Так называемый 'дуб Ракоци' — исполинское дерево посередине города, у самого входа на рынок, со всеми неоспоримыми атрибутами почтенного возраста. Под ним — красивая резная скамья, на которой выцарапаны ножом всевозможные рисунки и инициалы. Под дубом якобы останавливался когда-то Ференц Ракоци. Я потому говорю «якобы», что дело-то очень сомнительное. Мало ли 'дубов Ракоци' по другим городишкам? И есть ли вообще город без такого дуба? Одно из двух: либо это странствующий дуб, который с места на место переходит, либо Ференц Ракоци только и делал, что «останавливался» под деревьями все семь-восемь лет своего правления.
Так или иначе, бургомистров кучер действительно остановился возле дуба, где нотариус слез и поспешил в ратушу. Экипаж же свернул в Арсенальную улицу (когда улицы называли, там были лавки ножовщика и оружейника). Самый красивый дом на ней бургомистров: великолепная веранда с колоннами, прелестный садик, весь в цветах, и голубятни. Голуби барышень Рёскеи в полном смысле слова заполонили всю улицу: расхаживают себе важно, уверенно, даже не взлетая при приближении человека, а только уклоняясь в сторонку, как куры. Загреб 'голубиным городом' зовут, но таких храбрых нигде, наверно, нет, кроме Кертвейеша.

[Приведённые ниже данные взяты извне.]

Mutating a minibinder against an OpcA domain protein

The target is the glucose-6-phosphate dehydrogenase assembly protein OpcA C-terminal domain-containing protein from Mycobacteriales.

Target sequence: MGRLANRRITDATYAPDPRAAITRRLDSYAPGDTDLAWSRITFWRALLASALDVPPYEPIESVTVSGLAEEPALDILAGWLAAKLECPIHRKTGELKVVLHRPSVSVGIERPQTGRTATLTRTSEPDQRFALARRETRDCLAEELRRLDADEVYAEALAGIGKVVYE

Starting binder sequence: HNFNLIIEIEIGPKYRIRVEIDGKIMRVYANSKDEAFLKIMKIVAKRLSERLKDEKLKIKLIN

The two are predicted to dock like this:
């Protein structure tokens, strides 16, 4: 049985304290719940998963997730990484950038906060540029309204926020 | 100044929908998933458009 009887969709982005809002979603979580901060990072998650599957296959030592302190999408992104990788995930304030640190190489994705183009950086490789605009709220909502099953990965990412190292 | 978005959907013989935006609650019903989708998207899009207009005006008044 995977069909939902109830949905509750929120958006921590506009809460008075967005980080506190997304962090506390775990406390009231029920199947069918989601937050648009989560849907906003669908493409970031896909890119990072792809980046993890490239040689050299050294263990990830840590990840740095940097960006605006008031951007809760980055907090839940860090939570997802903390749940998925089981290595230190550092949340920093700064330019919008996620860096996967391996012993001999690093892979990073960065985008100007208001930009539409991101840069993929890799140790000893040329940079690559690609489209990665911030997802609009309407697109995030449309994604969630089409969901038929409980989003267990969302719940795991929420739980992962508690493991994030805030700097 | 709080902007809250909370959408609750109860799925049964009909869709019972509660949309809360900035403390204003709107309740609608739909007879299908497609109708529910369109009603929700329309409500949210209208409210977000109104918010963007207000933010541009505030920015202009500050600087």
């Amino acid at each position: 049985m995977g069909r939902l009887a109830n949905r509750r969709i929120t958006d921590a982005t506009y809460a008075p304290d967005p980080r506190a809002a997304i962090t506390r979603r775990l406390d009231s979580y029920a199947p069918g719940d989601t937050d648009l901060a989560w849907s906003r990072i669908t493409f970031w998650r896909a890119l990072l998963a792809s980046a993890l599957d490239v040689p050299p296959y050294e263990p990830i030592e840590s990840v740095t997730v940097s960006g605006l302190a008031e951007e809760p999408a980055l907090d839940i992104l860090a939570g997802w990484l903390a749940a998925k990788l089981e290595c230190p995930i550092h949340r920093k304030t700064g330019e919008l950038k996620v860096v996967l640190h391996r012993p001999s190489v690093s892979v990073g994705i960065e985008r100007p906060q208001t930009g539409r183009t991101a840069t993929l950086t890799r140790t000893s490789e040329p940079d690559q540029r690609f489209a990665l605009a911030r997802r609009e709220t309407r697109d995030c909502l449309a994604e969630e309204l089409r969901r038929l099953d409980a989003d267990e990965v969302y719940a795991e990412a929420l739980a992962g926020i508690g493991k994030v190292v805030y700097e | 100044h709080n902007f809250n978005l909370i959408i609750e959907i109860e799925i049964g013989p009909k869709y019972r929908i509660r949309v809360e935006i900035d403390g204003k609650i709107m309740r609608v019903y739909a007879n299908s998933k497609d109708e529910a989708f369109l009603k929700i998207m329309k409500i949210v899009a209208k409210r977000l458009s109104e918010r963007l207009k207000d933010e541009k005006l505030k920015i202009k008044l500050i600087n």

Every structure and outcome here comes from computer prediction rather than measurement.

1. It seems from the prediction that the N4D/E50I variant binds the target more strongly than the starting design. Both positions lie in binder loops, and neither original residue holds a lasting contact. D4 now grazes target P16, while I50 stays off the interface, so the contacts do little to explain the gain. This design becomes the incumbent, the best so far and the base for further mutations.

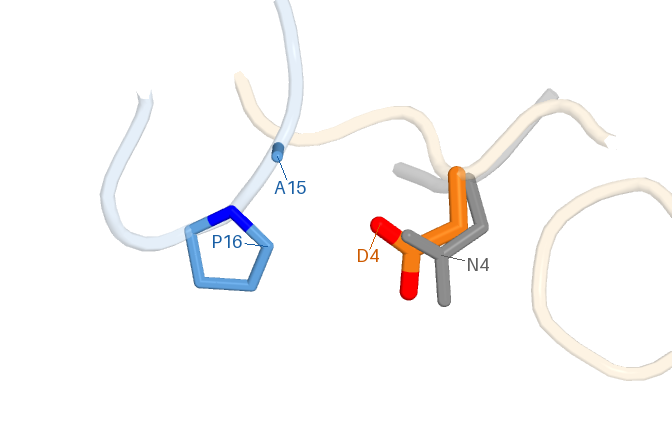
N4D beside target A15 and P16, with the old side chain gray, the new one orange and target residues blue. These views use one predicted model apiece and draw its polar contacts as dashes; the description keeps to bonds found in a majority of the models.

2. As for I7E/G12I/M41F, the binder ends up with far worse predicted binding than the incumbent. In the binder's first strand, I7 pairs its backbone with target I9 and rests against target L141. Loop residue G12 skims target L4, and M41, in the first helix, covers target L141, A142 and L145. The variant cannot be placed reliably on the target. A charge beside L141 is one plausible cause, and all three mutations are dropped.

Очень хотелось бы подробнее описать это типичное захолустное дворянское обиталище, да некогда. У самого хозяина считанные минуты оставались дочек чмокнуть, умыться и переодеться. Горожане уже собрались в ратуше, с лихорадочным нетерпением ожидая его появления.
Зал был набит до отказа, яблоку упасть негде. Нотариуса Ленарта, который уже говорил с бургомистром, осаждала толпа любопытных.
— Что будет?
Но Ленарт с неприступным видом отделывался самыми общими фразами.
— Плохого ничего не будет. Город не пострадает. Как до сих пор черепашьим шагом двигались…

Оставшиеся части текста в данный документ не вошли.